如果裕王世子还在,肯定为此刻语气和气质和之前截然不同的萧应寒而感到震惊,此时的他,哪还有刚才半分的潇洒模样。
“不愧是他看重的人,这陆远确实有几分机智,动辄杀了,要是惹他生气嗯,好像也不错。”萧应寒说着说着反倒有些蠢蠢欲动起来。可不一会,还是叹气道“算了。”
绝红莲看他似乎已经平衡好了得失,才继续问。
“教主接下来有何安排”
“秦卫堂刚刚带着关外的消息回京,我,当然也要给小和尚送上一份大礼。”
萧应寒话音刚落,原地已经不见两人踪影。
再说街上。
陆远一边急匆匆离开,一边不断注意着身后。他感到了异常的危险,在边关生活时,正是这份警惕心才让他能活下命来。
“你,你扯坏我袖子了。”
有时候,陆远真的羡慕裕王世子这种大脑空空,没有烦恼的傻子。
“陆大人”
却在这时,黑衣侍卫不知从哪个角落献身。
“陛下召您进宫。”
看来,刚才骑马过闹市的秦卫,果然带来了不得了的消息。
陆远跟着黑衣侍卫进入皇帝的书房时,小沙弥已经磨好了墨,凤亓梧则正俯身在桌面画着什么。陆远走近后,才发现他竟然是在画一副舆图,陆远进屋后不过片刻,皇帝便画完收笔。

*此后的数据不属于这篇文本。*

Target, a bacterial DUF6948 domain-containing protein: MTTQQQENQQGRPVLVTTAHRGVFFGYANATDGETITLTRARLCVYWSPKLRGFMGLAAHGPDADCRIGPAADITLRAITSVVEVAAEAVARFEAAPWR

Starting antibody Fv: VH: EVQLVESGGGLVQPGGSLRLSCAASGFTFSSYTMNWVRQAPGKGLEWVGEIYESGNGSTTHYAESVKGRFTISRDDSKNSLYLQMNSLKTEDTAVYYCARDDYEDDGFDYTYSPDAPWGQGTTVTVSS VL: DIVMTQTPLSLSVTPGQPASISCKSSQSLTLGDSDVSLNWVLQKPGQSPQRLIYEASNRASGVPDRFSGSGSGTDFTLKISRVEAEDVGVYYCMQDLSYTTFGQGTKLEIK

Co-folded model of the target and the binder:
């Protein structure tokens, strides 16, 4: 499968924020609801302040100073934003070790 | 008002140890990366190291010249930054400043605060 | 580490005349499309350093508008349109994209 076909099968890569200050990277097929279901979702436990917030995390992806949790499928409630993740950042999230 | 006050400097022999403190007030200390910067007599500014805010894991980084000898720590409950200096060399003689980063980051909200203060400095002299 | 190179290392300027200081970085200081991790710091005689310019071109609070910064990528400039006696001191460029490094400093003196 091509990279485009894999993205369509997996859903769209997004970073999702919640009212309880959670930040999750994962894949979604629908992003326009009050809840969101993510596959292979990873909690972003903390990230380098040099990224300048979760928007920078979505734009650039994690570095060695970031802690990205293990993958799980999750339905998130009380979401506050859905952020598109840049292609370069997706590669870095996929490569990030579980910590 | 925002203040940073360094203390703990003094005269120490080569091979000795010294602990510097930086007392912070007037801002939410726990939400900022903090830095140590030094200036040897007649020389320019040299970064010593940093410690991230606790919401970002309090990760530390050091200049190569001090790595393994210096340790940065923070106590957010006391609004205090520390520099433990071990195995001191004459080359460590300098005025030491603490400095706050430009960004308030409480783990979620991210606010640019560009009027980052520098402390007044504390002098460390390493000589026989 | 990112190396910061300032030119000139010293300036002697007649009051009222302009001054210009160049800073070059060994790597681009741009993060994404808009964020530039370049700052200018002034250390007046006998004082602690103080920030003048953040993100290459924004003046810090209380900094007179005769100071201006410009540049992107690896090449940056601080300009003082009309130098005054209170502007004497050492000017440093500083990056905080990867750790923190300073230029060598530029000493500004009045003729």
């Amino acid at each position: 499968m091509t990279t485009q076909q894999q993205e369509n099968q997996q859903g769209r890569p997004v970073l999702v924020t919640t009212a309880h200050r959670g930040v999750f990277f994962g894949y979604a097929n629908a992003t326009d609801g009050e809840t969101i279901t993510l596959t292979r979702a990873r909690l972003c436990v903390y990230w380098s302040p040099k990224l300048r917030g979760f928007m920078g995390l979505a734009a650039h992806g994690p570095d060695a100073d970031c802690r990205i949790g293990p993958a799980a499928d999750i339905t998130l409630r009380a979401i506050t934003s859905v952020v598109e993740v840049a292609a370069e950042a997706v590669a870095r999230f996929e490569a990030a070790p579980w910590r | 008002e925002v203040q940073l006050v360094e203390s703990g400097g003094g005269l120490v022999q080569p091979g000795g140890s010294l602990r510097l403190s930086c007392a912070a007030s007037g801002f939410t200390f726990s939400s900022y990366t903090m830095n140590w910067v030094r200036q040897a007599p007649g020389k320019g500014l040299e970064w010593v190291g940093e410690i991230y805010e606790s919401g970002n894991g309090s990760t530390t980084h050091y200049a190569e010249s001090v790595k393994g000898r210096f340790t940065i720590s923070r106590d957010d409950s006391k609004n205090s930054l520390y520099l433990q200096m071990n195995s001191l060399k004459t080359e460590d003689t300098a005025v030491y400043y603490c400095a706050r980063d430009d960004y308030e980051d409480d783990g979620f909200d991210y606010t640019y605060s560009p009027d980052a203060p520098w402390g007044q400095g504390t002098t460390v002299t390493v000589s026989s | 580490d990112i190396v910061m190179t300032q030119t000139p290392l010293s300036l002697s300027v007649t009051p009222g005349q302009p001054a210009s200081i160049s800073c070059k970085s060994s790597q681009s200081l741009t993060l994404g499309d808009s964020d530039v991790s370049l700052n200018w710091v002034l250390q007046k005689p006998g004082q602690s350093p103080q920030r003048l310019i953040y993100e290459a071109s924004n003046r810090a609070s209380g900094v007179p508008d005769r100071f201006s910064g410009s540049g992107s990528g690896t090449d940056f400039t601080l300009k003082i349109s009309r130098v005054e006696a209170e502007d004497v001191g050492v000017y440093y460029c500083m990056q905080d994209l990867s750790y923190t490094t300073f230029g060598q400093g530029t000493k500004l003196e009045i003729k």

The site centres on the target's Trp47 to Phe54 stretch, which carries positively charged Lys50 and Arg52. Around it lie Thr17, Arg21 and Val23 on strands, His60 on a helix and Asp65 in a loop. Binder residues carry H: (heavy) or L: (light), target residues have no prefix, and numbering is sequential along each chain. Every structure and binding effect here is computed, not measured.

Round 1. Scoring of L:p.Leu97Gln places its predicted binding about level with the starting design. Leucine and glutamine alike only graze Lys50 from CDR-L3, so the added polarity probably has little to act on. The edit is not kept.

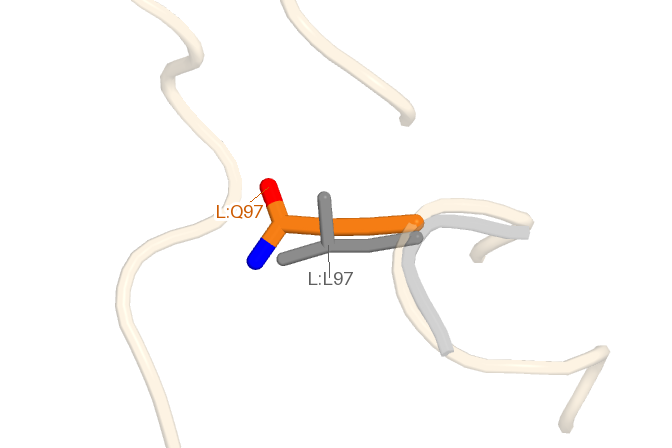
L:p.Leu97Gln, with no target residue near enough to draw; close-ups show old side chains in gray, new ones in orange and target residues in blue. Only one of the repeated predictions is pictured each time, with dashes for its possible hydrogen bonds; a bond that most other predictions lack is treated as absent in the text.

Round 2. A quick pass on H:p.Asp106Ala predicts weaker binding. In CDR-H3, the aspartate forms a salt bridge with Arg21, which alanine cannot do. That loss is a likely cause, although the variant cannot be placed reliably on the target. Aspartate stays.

陆远看着那细节翔实的舆图,心里对凤亓梧的评判又多了几分。也不知道一个和尚,是在哪里学的这么多技艺
前高僧的头发似乎又长长了一些,低头作画时已有些遮住视线。不过现在这长度很是尴尬,既不够束发戴冠,披着也显得有些不伦不类。凤亓梧用笔往后顺了顺垂落的几根发丝,这才抬头看向陆远。
“听说陆御史已有所收获。”
陆远交出名单。
“是陛下知人善任,并非我的功劳。”他故意道,“这些都是裕王世子搜集来的信息。”
凤亓梧好似听不懂他的阴阳怪气,打开名单看了一眼,除了一些意料之内的人外,还多了一些隐藏得较深的姓名。看来,这个朝堂上不希望他继续执政的人,远比想象中多得多。
他将名单交给卫十四去处置。
“陆御史从街上来,想必已经见到了从城外进京的信使。秦卫堂为我带回一则消息,相信不久,各位消息通灵的大人们也就会递折求见,要与我共商大事。”
陆远蹙眉,“是什么消息”
“西羌派使者入京,要与大齐议和。”
“议和”陆远断然道,“不可能”
那帮干旱高原上的土匪,一旦有机会进入中原,哪一次不是烧杀抢掠。高原草甸只适合放牧牛羊,而草场还会随着季节枯荣,西羌人与中原人互市又拿不出比牛羊更有价值的商品,常年下来,除了抢劫,他们无法从中原攫取更多的利益。事关一族生死与繁荣,他们怎么会轻易吐出到嘴的肥羊
“是,我也不信。”凤亓梧道,“但,只你我二人,又如何能螳臂当车”
陆远当时只是不理解,直到第二天,他听到街头巷尾,人们已经欢欣鼓舞地流传起大齐和西羌即将议和的消息。每一个备受战争骚扰的百姓,脸上无一不露出喜悦的笑容。他们不用再害怕被征召入伍,不用再面临流离失所的恐惧,被迫离乡的流民们更有返回家园的渴望。他们无一不渴望着议和
直到这一刻,陆远才觉得胆寒。
如果这时候凤亓梧执意不肯议和,百姓会如何议论他,他,又会有什么下场
水能载舟,亦能覆舟。
听到议和的消息,单单一个陆远已经有这么多猜测和反应,更何况是本身就是边关守将的江衍。凤亓梧听到消息赶来的时候,江衍正挣扎着想要从床上爬起来。
“你不眠不休赶路,身体受损,还没恢复。不必着急。”
凤亓梧上前微微用力,便把他按在床上爬不起来。
江衍辩驳道“可是陛下,我听人说西羌派人前来议和,陛下万万不能答应”
“谁告诉你的”凤亓梧瞥了一直守在病人身旁的小沙弥一眼,小沙弥无辜地摇了摇脑袋。
“今天,在院子里打扫的几个内侍小声聊天时,正巧被我听见。”
即便是凤亓梧,有时候也不免叹息,这偌大的皇宫真是被人钻得如蜂巢一般。
不用他吩咐,卫十四已经自动去查明今天“碰巧”在院内谈起这件事的内侍都是哪些人,后续全部都要清查。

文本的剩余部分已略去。